Medien | aus FALTER 48/99 vom 01.12.1999

ÖAK Die Zahl der Zeitungen, die an der österreichischen Auflagenkontrolle, dem quartalsweise veröffentlichten Bericht über Verkaufs-, Verbreitungs- und Druckauflage teilnehmen, ist noch immer größer als die derer, die es verweigern. Krone, Kurier, Presse, Standard und die News-Gruppe verweigern. Dennoch lässt sich ein Trend ablesen: Die Auflagen fast aller Printprodukte legen zu; und über wirtschaftliche Erfolge sagt die ÖAK nichts aus.

ADSL, der neue Internetverbindungs-Standard der Telekom, zehnmal schneller als jedes Modem (vgl. Falter 47/99), ist vorläufig nur für Windows erhältlich. An einer MacIntosh-kompatiblen Lösung wird gearbeitet.

Das Gute wird oft mit Füßen getreten, und wenn, dann springen links und rechts zwei herbei, um zu helfen: Die "Kronen Zeitung" und die Polizei.
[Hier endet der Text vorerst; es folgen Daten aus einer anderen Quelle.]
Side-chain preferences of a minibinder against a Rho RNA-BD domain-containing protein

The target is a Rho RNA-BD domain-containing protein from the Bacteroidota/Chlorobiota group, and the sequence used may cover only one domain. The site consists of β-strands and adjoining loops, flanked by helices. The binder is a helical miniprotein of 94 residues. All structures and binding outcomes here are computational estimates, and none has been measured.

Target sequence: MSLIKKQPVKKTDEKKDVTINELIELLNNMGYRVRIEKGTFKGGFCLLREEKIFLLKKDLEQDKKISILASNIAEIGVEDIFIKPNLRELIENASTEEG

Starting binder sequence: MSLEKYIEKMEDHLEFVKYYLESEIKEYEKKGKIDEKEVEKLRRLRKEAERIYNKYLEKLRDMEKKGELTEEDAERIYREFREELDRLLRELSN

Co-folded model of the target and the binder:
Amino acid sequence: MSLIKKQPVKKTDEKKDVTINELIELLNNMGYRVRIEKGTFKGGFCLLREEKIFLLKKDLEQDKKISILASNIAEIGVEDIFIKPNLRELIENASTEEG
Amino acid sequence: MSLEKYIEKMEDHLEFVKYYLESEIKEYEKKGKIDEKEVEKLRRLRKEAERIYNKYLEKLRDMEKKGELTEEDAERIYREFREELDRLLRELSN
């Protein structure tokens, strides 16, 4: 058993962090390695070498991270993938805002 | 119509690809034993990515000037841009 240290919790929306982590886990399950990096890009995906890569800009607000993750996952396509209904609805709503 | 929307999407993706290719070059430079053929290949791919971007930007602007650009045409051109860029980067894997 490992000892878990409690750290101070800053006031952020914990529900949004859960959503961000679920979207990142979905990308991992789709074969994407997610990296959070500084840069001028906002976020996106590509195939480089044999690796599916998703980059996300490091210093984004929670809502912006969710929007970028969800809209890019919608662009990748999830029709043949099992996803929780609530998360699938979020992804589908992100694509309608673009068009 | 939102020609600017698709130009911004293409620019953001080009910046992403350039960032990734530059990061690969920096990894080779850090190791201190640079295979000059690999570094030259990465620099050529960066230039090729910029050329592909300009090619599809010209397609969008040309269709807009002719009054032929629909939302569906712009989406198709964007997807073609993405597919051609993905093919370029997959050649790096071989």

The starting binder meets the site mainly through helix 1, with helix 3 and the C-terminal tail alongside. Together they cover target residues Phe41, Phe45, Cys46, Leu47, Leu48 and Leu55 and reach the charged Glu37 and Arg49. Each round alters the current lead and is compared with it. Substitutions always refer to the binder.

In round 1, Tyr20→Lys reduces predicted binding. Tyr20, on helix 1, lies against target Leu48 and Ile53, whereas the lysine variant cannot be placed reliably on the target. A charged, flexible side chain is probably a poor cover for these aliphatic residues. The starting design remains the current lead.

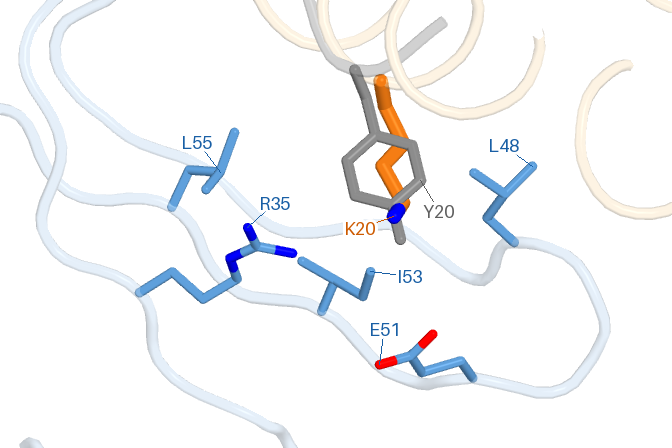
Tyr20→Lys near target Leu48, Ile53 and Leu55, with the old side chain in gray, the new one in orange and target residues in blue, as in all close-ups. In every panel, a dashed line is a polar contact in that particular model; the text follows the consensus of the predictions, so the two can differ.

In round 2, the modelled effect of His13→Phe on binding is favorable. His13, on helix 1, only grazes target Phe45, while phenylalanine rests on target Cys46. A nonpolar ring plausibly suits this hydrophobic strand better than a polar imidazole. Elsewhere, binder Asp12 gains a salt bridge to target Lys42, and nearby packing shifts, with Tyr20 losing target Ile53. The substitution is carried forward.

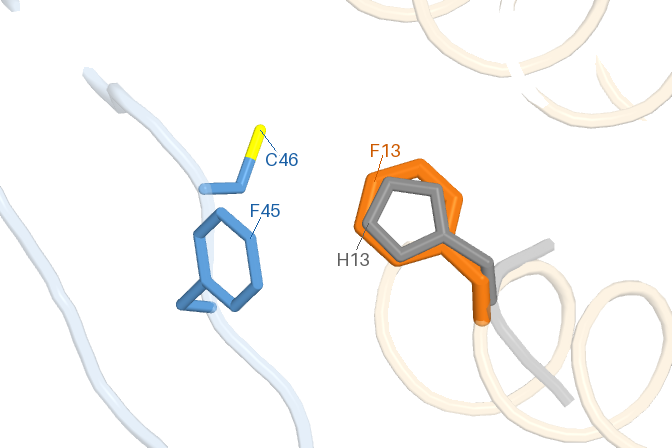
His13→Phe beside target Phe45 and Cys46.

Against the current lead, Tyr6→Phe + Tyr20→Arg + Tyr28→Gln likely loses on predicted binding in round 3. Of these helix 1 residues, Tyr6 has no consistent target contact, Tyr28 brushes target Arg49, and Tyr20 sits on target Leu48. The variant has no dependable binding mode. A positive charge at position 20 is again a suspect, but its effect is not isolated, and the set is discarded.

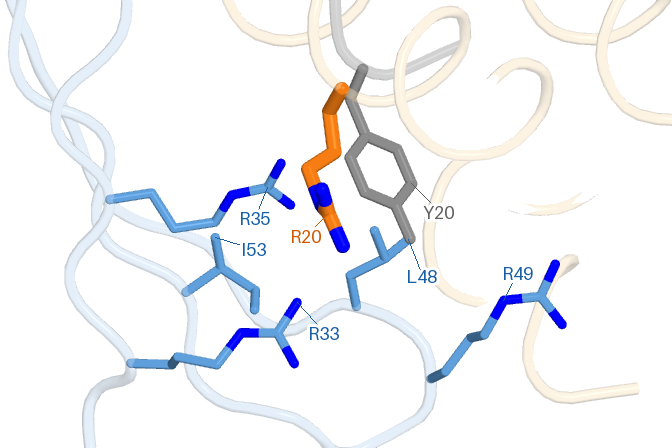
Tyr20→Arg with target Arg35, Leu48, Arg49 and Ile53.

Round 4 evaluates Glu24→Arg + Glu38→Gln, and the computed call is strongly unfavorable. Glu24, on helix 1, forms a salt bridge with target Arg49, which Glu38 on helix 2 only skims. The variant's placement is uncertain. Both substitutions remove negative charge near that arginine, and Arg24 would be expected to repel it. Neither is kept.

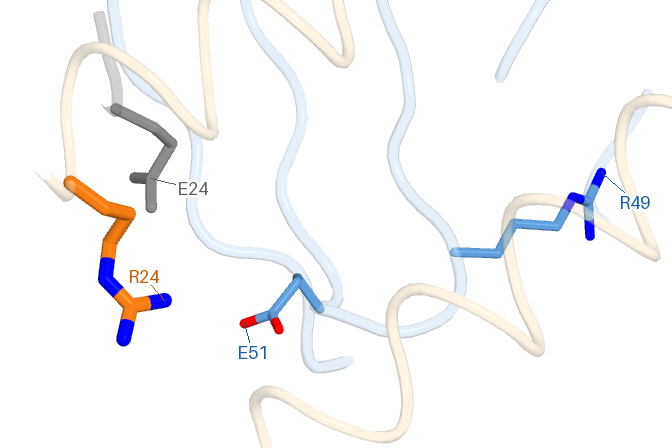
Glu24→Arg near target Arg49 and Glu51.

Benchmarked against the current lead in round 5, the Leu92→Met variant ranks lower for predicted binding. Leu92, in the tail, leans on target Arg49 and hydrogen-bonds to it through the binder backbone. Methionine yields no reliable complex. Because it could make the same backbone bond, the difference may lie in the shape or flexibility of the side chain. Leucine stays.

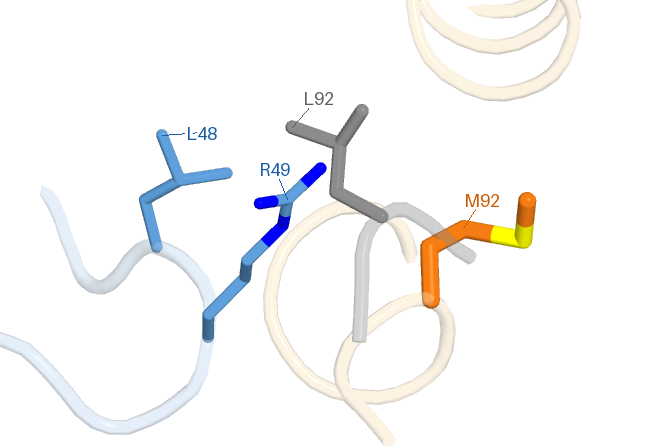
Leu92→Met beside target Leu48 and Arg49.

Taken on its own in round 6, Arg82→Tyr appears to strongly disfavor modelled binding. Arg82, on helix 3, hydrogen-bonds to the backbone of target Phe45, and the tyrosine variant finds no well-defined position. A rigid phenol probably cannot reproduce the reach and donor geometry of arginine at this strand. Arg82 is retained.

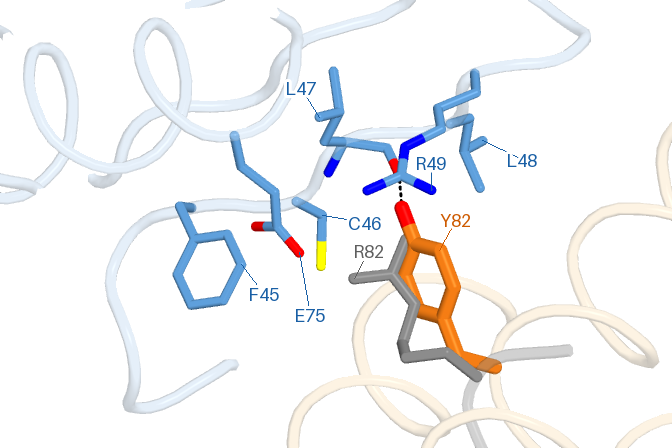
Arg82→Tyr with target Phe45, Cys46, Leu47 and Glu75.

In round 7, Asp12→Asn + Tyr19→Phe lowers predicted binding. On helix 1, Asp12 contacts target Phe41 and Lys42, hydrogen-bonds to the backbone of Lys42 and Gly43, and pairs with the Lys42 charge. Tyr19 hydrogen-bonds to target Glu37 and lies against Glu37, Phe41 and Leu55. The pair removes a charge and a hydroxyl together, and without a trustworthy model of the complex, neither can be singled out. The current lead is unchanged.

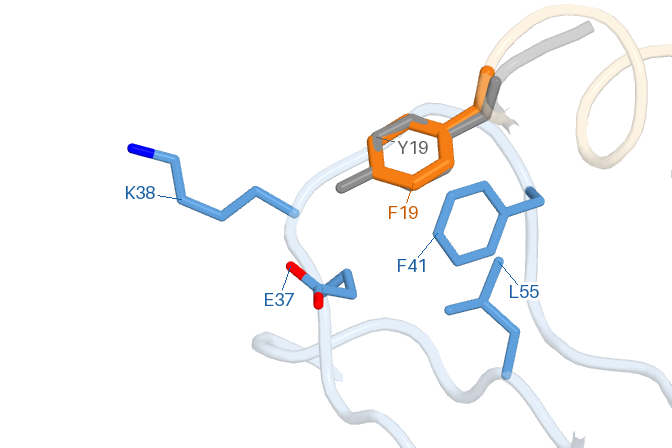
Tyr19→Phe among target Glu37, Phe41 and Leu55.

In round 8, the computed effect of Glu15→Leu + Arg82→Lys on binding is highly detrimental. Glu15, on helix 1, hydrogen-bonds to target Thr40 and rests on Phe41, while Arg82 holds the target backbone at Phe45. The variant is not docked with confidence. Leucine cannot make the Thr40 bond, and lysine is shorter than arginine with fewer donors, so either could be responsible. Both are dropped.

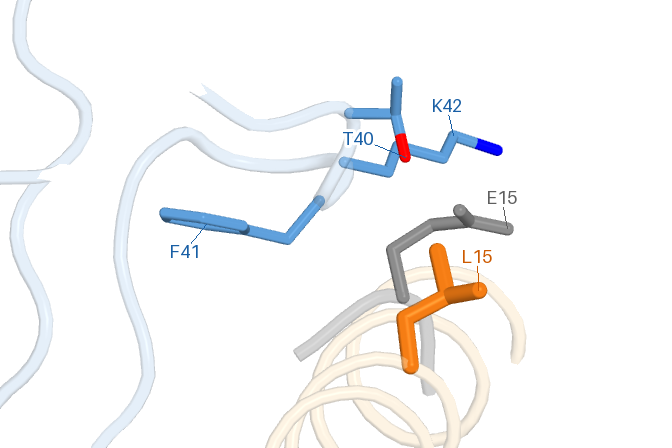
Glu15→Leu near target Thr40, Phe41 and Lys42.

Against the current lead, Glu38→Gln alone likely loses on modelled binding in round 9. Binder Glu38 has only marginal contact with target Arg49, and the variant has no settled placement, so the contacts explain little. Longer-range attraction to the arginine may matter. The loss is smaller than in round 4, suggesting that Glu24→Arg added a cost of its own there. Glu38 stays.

Deswegen geht es uns so gut in Österreich, deswegen beginnt die "Krone" eine Serie mit dem Abdruck eines Buchcovers auf ihrer Sonntagsausgabe, den vollmundigen Buchtitel: "Nie mehr Strafe zahlen" nur mit einem Fragezeichen versehend. Mit Unschuldsmiene verrät der Autor, es gehe natürlich nicht um eine Aufforderung, "strafbare Handlungen zu begehen", sondern um "die Darstellung der aktuellen Rechtslage". Sehr verdienstvoll. Nur eines hat die "Krone" vergessen zu erwähnen: Autor Josef Kleindienst war bis vor kurzem Obmann der FÖG, der blauen Exekutivgewerkschaft.